2.  The propensity to spend doesn’t matter for the same reason.  Once counterparties get rid of the new base money, the impact on NGDP depends on the public’s propensity to hoard money, and any change in the incentive to hoard. In the long run money is neutral and NGDP changes in proportion to the change in M, depends on the ‘M’ regardless of whether the person receiving the money has a marginal propensity to consume of 90% or 10%.  Either way they’ll almost always “get rid of” the new money, either by spending it or saving it.  Saving is not hoarding, it’s spending on financial assets.

That last sentence is correct.  When the Fed buys a Treasury or a government-backed mortgage-bond from someone who was using it as a savings/investment vehicle, the former bond holder is left with a deposit in a savings account and that deposit is a financial asset.

Why is the counterparty going to “get rid of the new base money?” She is going to do whatever she was going to do with the proceeds of the bond sale. Perhaps spend it on consumer goods, perhaps purchase a different financial assets.

She traded her bond for “base money,” which is to say an increase in his deposit account. I suppose you can say that she’s “spending it on financial assets” since she has “purchased” a deposit at a bank.

But how is this getting rid of anything? It’s just accepting what was on offer in exchange for the bond.

3. The lending channel doesn’t matter.  In the long run all nominal prices rise in proportion to the change in M.In the short run sticky wages and prices cause the new money to have non-neutral effects.  Those non-neutral effects reflect wage and price stickiness, not “channels” of spending.

Why would nominal prices rise because savings are now held in dollar denominated bank deposits instead of dollar denominated government bonds?  What’s changed that could cause a change in NGDP?

Sumner’s obviously a smart and thoughtful guy. But he’s never explained to my satisfaction why we should expect great macro-economic effects from this “new money.” Treasuries are future claims on money, acquired in exchange for current money. So what has happened when “base money” is expanded through QE, is that the central bank has transformed future claims into present claims.

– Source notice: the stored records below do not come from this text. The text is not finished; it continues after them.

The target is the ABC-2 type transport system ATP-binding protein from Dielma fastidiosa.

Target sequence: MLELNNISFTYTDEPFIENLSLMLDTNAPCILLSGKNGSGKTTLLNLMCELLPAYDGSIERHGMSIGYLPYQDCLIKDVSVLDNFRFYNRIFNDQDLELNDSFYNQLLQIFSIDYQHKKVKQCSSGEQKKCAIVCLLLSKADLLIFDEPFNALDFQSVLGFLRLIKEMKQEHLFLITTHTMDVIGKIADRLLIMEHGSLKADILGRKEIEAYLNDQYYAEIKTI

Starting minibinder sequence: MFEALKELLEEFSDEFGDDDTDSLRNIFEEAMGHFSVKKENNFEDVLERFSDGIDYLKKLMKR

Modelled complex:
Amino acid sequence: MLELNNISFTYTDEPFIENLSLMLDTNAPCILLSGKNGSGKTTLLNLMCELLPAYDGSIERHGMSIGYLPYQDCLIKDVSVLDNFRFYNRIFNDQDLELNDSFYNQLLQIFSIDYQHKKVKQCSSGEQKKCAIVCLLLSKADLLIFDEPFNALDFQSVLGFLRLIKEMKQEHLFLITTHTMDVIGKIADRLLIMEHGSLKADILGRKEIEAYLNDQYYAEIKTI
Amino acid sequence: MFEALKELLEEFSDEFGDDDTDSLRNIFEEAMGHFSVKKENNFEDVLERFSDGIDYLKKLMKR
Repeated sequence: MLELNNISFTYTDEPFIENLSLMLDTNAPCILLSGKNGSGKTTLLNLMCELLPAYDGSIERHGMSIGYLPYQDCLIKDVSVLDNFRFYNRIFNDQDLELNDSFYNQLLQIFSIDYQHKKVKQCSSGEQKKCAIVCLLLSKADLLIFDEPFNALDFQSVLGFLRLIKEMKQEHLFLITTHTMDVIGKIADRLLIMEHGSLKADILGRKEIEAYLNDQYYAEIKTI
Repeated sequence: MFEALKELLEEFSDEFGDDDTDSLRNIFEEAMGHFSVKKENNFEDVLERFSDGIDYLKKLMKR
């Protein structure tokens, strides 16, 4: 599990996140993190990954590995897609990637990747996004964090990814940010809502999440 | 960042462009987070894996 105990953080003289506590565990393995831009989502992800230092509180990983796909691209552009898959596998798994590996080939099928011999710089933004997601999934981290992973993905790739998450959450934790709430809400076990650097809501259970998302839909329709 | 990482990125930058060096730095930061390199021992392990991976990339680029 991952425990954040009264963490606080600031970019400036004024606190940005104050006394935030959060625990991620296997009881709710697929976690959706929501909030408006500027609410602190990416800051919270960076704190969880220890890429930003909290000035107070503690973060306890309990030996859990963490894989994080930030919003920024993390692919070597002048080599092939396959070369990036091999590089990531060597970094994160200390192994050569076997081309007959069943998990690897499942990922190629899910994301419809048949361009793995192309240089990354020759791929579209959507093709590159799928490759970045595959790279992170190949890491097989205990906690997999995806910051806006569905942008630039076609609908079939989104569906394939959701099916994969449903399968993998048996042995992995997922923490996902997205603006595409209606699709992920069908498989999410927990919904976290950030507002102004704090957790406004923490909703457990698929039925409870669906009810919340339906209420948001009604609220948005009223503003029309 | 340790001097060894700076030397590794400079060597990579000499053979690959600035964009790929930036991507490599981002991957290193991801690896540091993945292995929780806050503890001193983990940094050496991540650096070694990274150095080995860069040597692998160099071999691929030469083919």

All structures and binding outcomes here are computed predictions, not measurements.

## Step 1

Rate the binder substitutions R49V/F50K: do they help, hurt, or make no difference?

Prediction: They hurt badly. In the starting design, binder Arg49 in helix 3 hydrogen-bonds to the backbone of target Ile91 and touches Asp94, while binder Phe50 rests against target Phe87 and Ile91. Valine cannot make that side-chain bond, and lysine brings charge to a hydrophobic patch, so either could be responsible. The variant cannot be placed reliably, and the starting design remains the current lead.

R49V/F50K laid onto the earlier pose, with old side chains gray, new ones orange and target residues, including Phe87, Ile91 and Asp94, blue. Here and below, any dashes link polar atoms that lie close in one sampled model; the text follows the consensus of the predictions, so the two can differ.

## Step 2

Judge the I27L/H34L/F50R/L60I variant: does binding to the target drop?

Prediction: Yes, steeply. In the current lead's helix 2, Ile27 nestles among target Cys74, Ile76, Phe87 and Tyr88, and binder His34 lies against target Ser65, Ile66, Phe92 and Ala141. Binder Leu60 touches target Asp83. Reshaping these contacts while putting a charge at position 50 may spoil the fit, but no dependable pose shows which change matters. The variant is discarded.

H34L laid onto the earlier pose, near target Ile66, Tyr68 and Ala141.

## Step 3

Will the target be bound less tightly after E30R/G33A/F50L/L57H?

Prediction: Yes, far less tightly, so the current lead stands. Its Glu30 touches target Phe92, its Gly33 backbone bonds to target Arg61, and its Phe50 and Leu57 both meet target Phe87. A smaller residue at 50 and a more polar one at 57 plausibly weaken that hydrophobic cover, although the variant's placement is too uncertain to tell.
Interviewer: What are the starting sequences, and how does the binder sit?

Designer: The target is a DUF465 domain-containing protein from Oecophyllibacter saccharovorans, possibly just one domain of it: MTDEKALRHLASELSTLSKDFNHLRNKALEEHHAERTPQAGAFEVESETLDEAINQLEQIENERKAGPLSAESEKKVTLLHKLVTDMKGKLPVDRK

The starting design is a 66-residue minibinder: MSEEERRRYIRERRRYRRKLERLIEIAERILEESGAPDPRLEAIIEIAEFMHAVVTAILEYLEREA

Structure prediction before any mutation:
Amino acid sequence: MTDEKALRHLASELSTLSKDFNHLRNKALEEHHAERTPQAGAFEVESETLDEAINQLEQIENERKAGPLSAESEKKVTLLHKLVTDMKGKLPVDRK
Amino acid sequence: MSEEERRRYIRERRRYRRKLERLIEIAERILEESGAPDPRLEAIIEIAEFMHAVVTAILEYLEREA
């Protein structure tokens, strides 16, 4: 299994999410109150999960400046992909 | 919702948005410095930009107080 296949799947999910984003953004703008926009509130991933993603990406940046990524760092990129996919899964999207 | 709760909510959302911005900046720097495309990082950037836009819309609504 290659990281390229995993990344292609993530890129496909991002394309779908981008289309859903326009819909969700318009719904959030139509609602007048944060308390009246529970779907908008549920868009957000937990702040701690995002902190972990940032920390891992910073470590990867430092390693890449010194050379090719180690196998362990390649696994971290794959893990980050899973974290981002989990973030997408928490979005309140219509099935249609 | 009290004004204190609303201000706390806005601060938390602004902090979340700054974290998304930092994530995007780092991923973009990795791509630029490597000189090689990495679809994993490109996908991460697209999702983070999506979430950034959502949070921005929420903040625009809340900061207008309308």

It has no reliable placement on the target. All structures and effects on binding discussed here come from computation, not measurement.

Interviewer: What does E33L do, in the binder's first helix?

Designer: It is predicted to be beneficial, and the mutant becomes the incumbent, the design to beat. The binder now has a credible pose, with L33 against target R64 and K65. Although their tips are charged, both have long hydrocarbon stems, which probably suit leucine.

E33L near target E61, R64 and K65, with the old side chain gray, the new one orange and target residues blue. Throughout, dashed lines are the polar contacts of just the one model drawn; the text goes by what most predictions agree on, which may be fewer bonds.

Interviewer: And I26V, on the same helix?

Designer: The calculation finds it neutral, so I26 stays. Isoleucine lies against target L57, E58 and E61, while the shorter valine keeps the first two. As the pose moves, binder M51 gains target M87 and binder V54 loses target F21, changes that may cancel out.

What has changed isn’t really a change in quantity. What’s changed is the yield, maturity and liquidity characteristics of the public’s holding of financial assets. Perhaps those differences are enough to trigger a nominal rise in prices but I suspect that’s getting things backward. It’s not the change of the mix of financial assets (fewer bonds, more deposits) in portfolios that activates behavior likely to push up prices or nominal growth; it’s the change in behavior and plans that leads to changes in portfolios.